Bathula Deepti R, Tagare Hemant D, Staib Lawrence H, Papademetris Xenophon, Schultz Robert T, Duncan James S
Department of Biomedical Engineering, Yale University, P.O. Box 208042, New Haven, CT 06520, USA.
Med Image Comput Comput Assist Interv. 2008;11(Pt 2):246-54. doi: 10.1007/978-3-540-85990-1_30.

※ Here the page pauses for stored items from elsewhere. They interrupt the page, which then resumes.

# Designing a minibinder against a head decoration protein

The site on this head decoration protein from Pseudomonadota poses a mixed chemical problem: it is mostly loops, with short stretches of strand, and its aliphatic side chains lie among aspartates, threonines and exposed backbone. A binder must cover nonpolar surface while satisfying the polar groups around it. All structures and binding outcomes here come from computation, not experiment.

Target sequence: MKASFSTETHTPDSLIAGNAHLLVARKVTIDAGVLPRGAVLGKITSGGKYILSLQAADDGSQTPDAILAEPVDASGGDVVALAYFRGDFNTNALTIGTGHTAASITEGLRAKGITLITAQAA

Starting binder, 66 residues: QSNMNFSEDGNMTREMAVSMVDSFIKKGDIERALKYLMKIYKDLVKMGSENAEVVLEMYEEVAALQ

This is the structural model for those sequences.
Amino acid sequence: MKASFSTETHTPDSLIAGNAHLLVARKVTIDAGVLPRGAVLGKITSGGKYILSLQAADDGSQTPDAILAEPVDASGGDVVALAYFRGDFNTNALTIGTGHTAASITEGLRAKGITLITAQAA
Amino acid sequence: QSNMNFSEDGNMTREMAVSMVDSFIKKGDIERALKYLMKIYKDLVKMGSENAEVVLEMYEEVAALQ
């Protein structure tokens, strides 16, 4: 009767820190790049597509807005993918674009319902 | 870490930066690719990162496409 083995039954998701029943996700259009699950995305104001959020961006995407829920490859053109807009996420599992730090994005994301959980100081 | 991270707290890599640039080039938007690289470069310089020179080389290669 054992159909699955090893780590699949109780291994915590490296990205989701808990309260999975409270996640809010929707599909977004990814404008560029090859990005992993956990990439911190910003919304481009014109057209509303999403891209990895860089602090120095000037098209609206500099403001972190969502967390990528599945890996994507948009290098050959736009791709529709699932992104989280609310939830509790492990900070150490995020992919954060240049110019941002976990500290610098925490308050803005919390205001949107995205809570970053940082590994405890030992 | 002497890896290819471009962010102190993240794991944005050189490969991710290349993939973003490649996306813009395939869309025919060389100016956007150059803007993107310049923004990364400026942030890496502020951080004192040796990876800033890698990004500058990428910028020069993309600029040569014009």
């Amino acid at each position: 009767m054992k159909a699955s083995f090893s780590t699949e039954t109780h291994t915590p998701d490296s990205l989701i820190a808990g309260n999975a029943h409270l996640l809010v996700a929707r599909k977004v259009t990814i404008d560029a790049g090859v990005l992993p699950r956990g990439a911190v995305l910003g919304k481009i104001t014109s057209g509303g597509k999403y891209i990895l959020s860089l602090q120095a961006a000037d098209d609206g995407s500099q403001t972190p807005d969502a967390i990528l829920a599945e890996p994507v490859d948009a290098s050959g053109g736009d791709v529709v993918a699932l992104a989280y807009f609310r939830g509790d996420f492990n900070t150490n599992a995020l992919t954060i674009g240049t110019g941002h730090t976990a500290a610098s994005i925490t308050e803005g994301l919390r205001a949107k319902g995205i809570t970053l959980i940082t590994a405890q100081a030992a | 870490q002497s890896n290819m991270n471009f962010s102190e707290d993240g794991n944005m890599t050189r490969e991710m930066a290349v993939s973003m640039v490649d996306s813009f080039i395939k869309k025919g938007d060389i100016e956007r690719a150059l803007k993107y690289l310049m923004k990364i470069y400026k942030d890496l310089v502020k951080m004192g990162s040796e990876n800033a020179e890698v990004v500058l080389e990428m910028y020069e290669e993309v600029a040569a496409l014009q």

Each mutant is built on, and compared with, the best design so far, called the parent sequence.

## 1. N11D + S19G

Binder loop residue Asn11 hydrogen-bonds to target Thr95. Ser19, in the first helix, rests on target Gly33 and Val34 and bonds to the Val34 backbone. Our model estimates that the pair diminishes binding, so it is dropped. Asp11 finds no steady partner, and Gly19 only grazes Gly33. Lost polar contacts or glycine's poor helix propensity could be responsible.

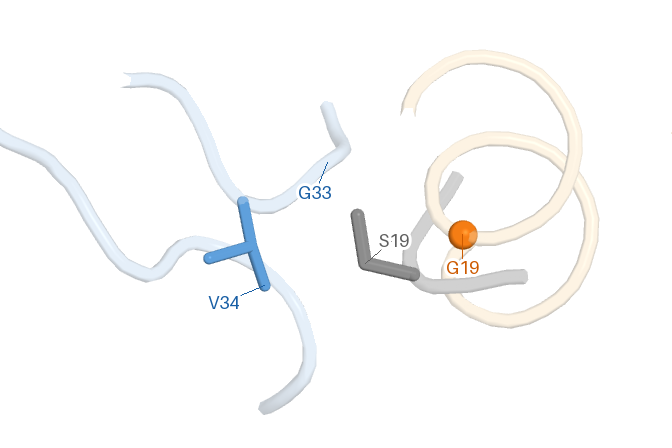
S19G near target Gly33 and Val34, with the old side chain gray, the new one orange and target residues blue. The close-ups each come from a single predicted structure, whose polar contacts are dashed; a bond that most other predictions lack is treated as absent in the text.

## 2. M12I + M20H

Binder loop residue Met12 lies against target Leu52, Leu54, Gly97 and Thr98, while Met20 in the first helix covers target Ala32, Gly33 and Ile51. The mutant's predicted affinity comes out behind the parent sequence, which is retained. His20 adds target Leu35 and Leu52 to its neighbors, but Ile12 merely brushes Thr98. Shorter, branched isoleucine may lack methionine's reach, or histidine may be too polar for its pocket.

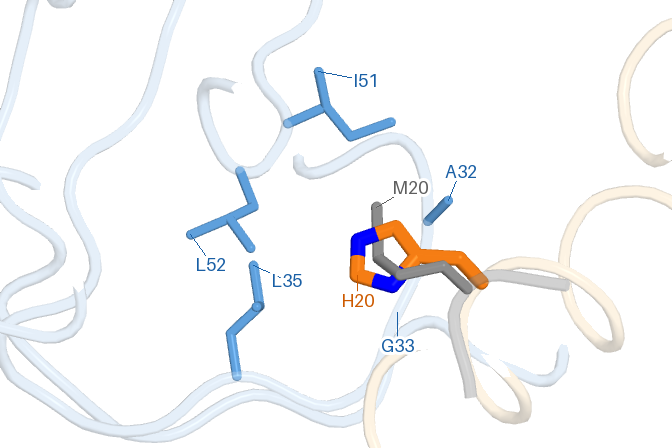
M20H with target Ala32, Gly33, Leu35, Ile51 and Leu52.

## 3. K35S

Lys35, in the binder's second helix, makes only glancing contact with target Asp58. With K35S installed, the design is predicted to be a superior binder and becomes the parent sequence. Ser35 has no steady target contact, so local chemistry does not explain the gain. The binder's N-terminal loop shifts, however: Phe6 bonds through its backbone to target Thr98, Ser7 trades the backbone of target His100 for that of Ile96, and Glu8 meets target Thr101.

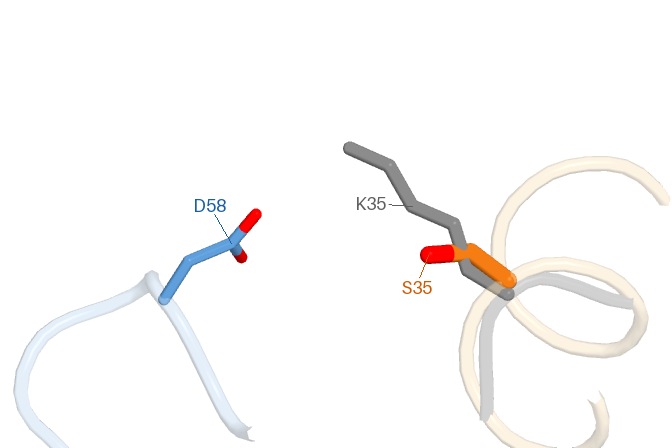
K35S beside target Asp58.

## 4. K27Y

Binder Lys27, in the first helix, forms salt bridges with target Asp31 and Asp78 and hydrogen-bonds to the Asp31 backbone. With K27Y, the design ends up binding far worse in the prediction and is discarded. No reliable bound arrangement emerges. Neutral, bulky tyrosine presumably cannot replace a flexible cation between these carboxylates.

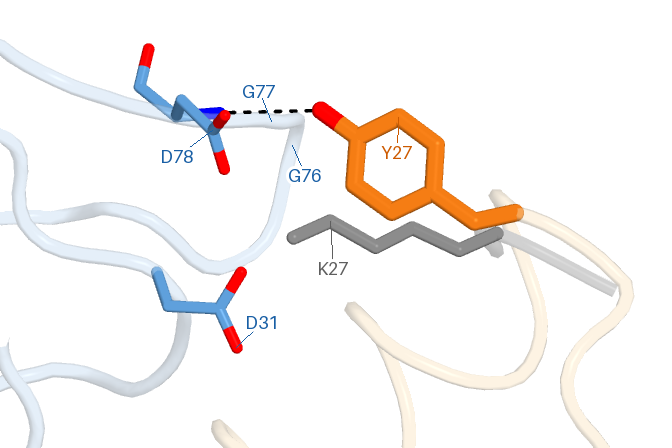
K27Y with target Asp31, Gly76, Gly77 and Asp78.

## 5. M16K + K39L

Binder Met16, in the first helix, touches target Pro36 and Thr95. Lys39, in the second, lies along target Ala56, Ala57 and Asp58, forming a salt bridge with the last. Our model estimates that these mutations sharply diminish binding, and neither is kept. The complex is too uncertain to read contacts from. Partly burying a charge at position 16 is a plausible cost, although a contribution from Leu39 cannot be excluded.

Spatial modeling is essential for fMRI analysis due to relatively high noise in the data. Earlier approaches have been primarily concerned with the spatial coherence of the BOLD response in local neighborhoods. In addition to a smoothness constraint, we propose to incorporate prior knowledge of brain activation patterns learned from training samples. This spatially informed prior can significantly enhance the estimation process by inducing sensitivity to task related regions of the brain. As fMRI data exhibits intersubject variability in functional anatomy, we design the prior using Independent Component Analysis (ICA). Due to the non-Gaussian assumption, ICA does not regress to the mean activation pattern and thus avoids suppressing intersubject differences. Results from a real fMRI experiment indicate that our approach provides statistically significant improvement in estimating activation compared to the standard general linear model (GLM) based methods.
由于数据中的噪声相对较高,空间建模对于功能磁共振成像(fMRI)分析至关重要。早期的方法主要关注局部邻域中血氧水平依赖(BOLD)反应的空间连贯性。除了平滑度约束外,我们建议纳入从训练样本中学到的大脑激活模式的先验知识。这种空间信息先验可以通过诱导对大脑任务相关区域的敏感性来显著增强估计过程。由于fMRI数据在功能解剖学上表现出个体间差异,我们使用独立成分分析(ICA)设计先验。由于非高斯假设,ICA不会回归到平均激活模式,从而避免抑制个体间差异。来自真实fMRI实验的结果表明,与基于标准通用线性模型(GLM)的方法相比,我们的方法在估计激活方面提供了具有统计学意义的改进。